> Exercise goal:
From the data below, repeat exactly the lines from the line with "Problem: Gln110, in" to the line with "Problem: Three mutations", both included.

---------- Records for this exercise ----------

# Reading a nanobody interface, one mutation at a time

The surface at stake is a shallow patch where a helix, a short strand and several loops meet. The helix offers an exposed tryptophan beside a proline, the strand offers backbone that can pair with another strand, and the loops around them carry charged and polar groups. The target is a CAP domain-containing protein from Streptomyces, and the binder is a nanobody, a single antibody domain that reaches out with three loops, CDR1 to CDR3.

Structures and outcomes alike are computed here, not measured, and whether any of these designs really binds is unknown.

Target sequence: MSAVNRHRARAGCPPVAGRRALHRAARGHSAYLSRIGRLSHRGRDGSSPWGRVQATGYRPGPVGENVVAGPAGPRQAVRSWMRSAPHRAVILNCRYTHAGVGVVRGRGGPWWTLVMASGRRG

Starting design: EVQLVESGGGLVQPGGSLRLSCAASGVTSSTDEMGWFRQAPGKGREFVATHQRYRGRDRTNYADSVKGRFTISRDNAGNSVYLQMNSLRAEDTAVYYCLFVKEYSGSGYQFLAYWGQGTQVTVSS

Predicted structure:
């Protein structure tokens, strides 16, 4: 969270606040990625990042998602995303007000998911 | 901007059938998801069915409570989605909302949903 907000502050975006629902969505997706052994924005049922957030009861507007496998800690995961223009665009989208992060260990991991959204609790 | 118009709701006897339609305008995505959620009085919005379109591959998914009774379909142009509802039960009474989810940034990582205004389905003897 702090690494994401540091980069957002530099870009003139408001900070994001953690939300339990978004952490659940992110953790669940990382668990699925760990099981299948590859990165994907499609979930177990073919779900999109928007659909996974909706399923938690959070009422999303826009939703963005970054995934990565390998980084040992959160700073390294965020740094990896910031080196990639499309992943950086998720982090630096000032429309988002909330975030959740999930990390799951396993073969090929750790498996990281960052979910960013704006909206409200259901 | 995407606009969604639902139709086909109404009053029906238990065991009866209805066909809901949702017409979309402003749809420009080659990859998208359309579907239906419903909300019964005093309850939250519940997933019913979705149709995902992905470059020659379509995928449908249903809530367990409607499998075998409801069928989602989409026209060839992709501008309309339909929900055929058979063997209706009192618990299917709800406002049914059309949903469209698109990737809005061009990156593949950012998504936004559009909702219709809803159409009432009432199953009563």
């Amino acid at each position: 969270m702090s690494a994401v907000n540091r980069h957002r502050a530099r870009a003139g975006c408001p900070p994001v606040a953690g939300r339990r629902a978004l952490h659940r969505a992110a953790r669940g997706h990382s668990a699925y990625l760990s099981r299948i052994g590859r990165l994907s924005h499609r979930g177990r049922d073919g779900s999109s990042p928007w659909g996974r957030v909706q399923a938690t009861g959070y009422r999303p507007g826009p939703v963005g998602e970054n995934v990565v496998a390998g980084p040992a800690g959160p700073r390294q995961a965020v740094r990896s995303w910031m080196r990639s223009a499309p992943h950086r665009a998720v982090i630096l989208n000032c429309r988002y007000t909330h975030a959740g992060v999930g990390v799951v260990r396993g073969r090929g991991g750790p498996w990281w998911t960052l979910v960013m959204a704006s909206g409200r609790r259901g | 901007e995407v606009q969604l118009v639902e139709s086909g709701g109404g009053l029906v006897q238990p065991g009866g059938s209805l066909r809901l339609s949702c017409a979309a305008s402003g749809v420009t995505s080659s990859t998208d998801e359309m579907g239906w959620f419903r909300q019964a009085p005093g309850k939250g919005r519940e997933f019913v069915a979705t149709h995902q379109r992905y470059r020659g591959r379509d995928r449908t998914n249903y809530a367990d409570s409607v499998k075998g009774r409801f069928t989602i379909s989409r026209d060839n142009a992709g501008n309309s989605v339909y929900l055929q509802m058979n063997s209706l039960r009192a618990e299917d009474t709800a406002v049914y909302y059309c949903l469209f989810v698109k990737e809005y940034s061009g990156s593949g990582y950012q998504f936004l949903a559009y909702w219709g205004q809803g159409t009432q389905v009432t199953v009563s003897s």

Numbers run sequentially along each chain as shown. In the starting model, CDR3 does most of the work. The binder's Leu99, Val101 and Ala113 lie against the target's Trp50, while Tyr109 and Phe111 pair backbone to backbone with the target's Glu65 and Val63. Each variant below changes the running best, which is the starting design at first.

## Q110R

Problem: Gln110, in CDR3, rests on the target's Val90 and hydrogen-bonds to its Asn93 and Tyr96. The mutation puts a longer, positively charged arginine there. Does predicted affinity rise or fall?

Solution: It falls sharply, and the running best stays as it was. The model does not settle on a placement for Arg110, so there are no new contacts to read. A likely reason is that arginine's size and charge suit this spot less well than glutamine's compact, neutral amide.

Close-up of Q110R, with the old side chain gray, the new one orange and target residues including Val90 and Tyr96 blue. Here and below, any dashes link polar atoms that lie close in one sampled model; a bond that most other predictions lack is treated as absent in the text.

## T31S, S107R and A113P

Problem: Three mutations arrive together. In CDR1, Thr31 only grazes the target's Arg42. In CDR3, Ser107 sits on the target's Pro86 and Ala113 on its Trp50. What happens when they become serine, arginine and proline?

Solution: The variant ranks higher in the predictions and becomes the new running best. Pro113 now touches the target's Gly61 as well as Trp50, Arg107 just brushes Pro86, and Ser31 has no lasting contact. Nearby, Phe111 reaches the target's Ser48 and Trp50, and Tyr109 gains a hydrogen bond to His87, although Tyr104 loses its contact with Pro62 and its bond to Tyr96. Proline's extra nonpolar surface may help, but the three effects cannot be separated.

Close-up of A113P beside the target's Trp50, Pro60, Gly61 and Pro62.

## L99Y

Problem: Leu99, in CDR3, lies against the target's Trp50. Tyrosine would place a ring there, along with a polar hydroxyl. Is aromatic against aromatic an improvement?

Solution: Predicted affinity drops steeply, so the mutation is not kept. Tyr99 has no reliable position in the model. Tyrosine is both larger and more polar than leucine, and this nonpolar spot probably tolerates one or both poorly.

----------

> Response for this exercise:
Problem: Gln110, in CDR3, rests on the target's Val90 and hydrogen-bonds to its Asn93 and Tyr96. The mutation puts a longer, positively charged arginine there. Does predicted affinity rise or fall?

Solution: It falls sharply, and the running best stays as it was. The model does not settle on a placement for Arg110, so there are no new contacts to read. A likely reason is that arginine's size and charge suit this spot less well than glutamine's compact, neutral amide.

Close-up of Q110R, with the old side chain gray, the new one orange and target residues including Val90 and Tyr96 blue. Here and below, any dashes link polar atoms that lie close in one sampled model; a bond that most other predictions lack is treated as absent in the text.

## T31S, S107R and A113P

Problem: Three mutations arrive together. In CDR1, Thr31 only grazes the target's Arg42. In CDR3, Ser107 sits on the target's Pro86 and Ala113 on its Trp50. What happens when they become serine, arginine and proline?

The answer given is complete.